= Exercise description =
Select all lines in the records that include "MSGYDTEALTEGQLGALIEIMFLAAFADGEFSAQEQDNFREVVSRLGDSRLTSDVLSGLMLRAAVQLEREGRSARLAAARTELQDLDARRIALALAADVAGADGIESREREQLKETARALEISDAELARLVGQA".

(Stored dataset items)
****

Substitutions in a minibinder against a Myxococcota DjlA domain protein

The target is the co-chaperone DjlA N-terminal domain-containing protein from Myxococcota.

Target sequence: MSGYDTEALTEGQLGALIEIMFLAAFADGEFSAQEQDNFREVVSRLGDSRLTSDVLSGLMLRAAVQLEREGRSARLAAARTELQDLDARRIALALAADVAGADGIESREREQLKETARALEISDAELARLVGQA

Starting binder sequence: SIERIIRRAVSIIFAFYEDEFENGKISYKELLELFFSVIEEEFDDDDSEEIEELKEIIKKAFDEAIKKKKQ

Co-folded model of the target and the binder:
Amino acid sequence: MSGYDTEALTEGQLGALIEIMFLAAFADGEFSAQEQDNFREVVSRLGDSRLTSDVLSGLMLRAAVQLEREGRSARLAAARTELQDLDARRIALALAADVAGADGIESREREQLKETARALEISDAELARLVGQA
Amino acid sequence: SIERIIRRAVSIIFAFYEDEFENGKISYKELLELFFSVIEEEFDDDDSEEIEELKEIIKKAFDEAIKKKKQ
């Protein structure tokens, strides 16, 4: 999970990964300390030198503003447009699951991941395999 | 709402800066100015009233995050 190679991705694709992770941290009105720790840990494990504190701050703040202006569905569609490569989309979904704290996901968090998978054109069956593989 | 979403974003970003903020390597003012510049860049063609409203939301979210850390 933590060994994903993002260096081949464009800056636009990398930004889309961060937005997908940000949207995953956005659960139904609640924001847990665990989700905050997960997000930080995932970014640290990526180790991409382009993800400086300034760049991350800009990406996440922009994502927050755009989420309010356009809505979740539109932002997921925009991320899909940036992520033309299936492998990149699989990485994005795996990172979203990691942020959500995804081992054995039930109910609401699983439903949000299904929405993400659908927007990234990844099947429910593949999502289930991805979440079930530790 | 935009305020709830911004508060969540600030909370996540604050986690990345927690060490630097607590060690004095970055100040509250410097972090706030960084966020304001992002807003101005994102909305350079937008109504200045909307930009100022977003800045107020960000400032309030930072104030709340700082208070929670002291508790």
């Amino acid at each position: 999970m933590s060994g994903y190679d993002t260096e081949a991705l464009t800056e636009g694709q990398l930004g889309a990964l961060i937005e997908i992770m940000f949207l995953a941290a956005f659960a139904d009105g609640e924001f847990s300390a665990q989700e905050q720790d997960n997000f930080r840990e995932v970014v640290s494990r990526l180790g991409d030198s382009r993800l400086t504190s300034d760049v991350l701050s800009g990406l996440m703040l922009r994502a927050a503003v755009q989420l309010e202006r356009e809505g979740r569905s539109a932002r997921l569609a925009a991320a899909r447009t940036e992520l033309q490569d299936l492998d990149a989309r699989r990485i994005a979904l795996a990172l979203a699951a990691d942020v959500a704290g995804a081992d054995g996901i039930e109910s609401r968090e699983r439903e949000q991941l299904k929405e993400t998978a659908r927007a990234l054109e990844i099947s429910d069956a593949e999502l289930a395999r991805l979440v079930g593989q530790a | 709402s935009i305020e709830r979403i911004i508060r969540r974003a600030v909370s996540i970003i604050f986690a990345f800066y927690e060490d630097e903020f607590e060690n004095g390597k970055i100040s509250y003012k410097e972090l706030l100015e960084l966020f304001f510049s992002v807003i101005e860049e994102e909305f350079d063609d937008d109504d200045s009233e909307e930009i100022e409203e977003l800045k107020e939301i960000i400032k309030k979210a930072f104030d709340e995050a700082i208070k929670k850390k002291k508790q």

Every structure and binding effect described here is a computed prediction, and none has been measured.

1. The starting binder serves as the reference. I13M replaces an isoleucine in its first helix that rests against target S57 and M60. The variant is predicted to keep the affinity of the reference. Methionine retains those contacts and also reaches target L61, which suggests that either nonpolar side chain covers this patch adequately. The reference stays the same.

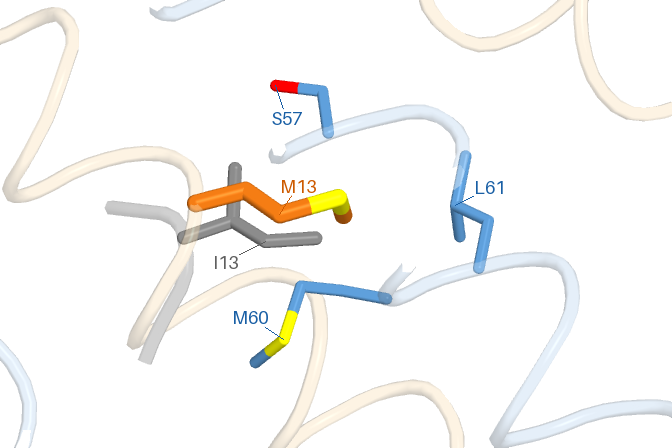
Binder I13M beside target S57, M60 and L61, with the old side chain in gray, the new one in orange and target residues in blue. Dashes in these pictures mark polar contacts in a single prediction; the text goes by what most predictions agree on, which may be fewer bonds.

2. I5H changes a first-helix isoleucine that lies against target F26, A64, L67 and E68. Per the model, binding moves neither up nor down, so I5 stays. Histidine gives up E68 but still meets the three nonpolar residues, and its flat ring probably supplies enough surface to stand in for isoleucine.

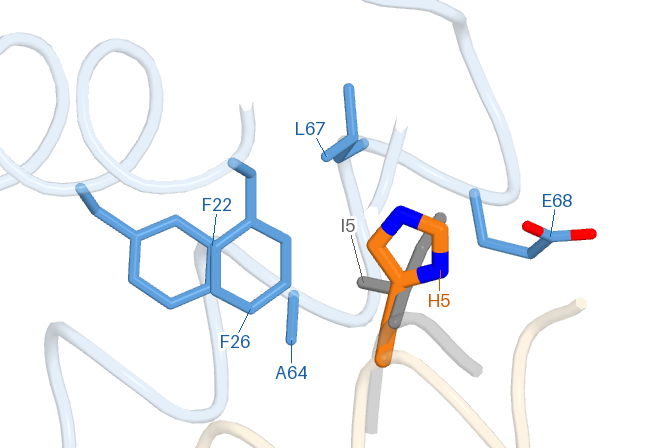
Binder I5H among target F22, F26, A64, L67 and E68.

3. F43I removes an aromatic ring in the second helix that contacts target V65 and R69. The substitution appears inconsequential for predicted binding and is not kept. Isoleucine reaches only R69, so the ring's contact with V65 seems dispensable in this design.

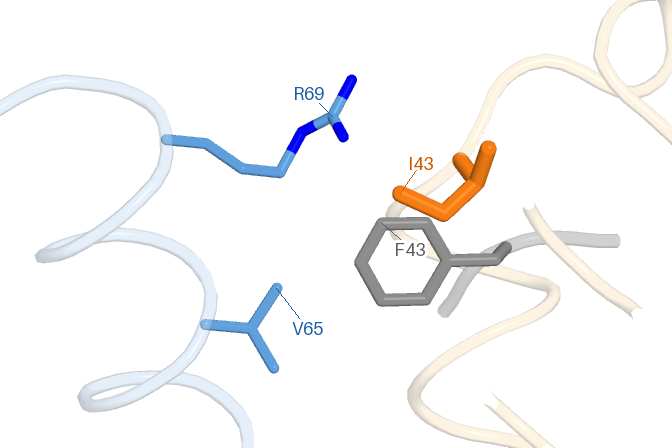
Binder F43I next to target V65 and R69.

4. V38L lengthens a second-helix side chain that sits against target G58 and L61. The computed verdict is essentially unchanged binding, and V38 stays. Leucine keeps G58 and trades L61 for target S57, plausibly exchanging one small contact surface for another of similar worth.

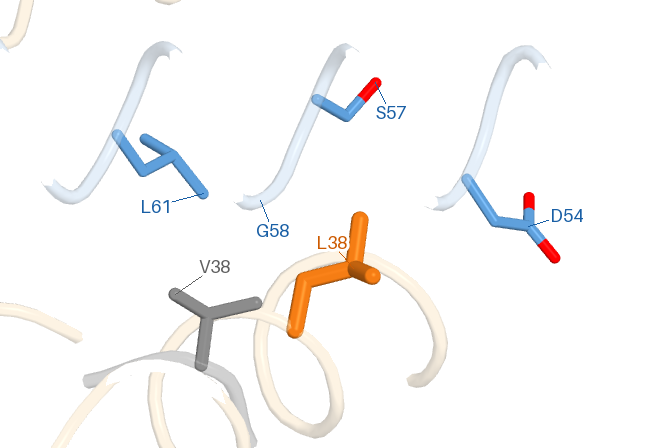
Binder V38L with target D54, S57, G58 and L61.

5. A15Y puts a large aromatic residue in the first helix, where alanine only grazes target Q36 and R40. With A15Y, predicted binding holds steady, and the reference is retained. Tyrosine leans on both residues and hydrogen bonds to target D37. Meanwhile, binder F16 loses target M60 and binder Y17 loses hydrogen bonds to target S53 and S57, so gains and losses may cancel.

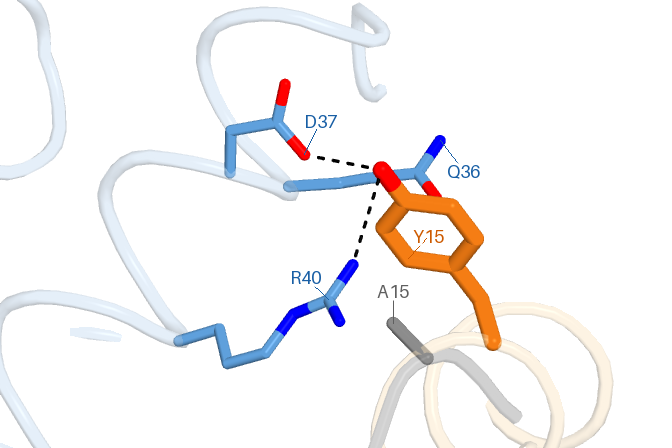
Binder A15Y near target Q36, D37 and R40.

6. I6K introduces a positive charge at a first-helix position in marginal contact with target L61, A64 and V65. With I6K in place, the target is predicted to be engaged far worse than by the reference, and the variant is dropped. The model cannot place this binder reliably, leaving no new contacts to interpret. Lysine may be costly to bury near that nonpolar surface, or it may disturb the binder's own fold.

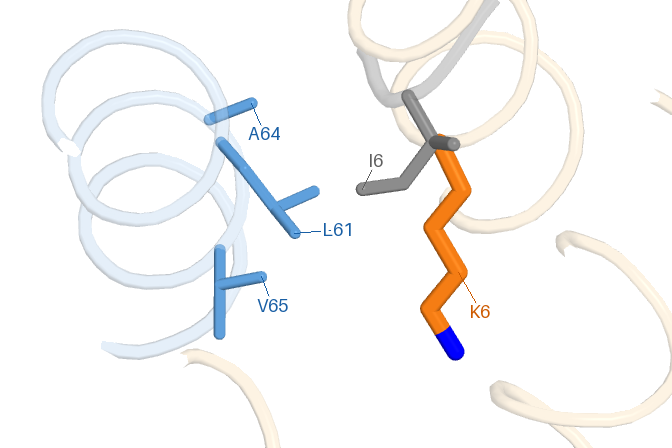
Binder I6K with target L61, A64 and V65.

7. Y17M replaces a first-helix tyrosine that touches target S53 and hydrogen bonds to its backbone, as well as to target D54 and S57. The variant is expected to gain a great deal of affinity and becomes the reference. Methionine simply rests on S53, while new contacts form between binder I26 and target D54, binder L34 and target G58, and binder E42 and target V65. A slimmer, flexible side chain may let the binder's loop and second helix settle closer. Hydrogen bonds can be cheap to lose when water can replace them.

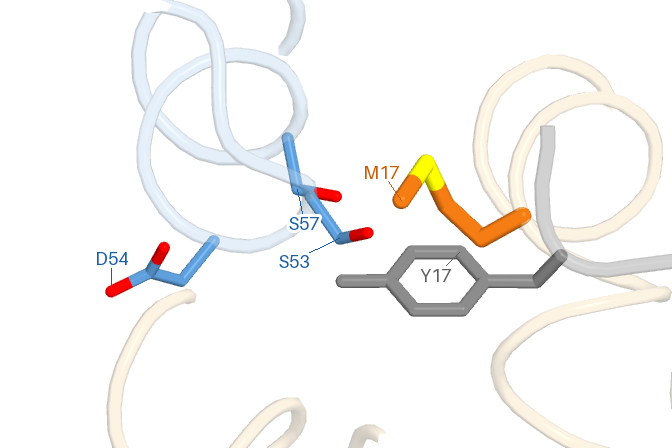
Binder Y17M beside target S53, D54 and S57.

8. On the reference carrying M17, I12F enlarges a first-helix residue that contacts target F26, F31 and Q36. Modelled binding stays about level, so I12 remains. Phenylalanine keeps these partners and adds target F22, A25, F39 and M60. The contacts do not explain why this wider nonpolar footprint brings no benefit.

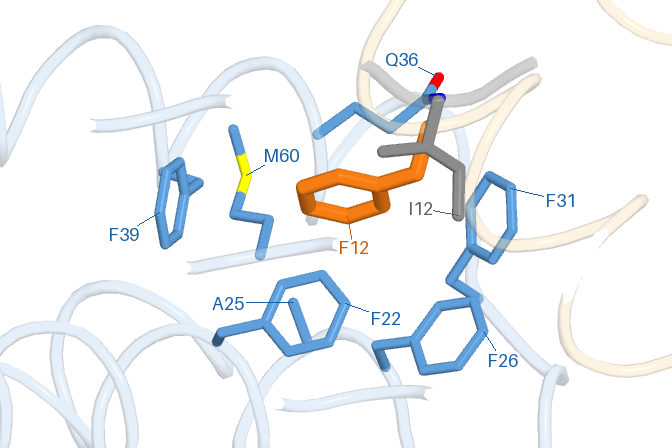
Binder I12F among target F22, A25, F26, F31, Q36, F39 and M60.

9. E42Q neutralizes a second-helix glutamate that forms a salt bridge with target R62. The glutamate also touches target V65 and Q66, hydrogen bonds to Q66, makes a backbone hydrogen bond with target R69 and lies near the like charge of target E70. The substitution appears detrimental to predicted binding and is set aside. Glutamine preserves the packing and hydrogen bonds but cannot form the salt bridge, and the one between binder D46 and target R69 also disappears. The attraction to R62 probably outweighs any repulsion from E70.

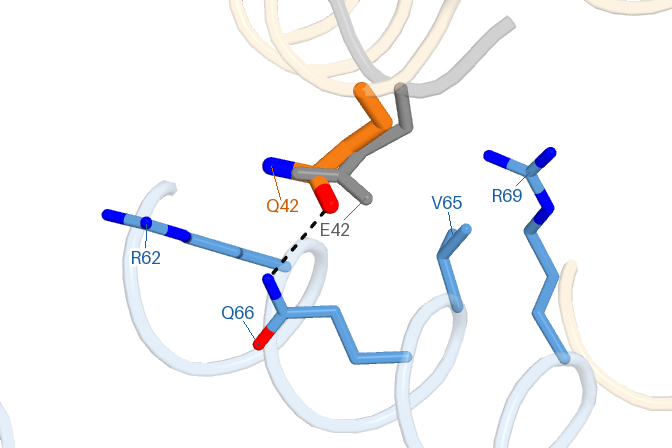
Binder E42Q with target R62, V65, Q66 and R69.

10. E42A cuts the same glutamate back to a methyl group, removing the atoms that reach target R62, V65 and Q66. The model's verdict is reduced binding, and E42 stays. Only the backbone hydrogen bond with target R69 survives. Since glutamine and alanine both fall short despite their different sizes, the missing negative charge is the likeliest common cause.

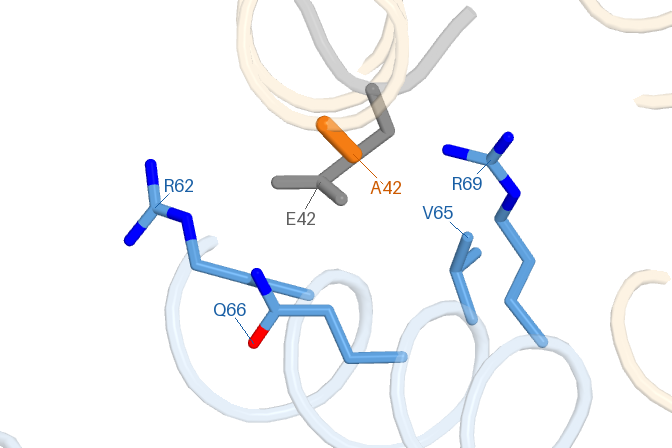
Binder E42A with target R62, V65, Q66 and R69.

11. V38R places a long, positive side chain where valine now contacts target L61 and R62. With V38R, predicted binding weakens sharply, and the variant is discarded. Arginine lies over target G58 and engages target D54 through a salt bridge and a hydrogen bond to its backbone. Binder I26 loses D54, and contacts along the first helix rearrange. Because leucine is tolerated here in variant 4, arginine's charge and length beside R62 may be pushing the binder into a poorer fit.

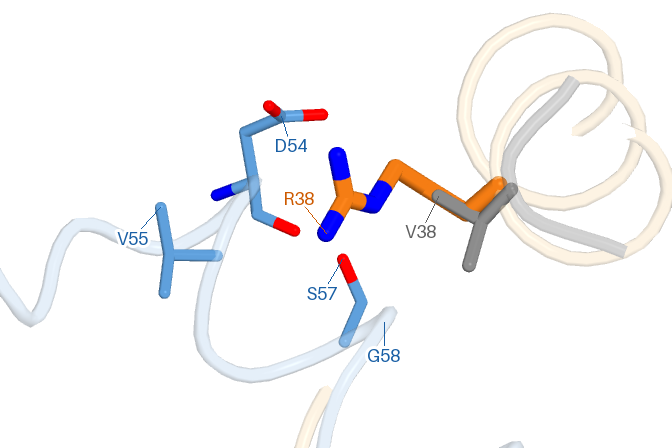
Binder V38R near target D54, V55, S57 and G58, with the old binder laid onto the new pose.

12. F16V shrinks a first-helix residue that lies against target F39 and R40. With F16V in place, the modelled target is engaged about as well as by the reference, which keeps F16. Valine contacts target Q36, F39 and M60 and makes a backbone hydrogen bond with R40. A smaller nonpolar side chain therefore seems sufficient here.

****

= Exercise result =
Target sequence: MSGYDTEALTEGQLGALIEIMFLAAFADGEFSAQEQDNFREVVSRLGDSRLTSDVLSGLMLRAAVQLEREGRSARLAAARTELQDLDARRIALALAADVAGADGIESREREQLKETARALEISDAELARLVGQA
Amino acid sequence: MSGYDTEALTEGQLGALIEIMFLAAFADGEFSAQEQDNFREVVSRLGDSRLTSDVLSGLMLRAAVQLEREGRSARLAAARTELQDLDARRIALALAADVAGADGIESREREQLKETARALEISDAELARLVGQA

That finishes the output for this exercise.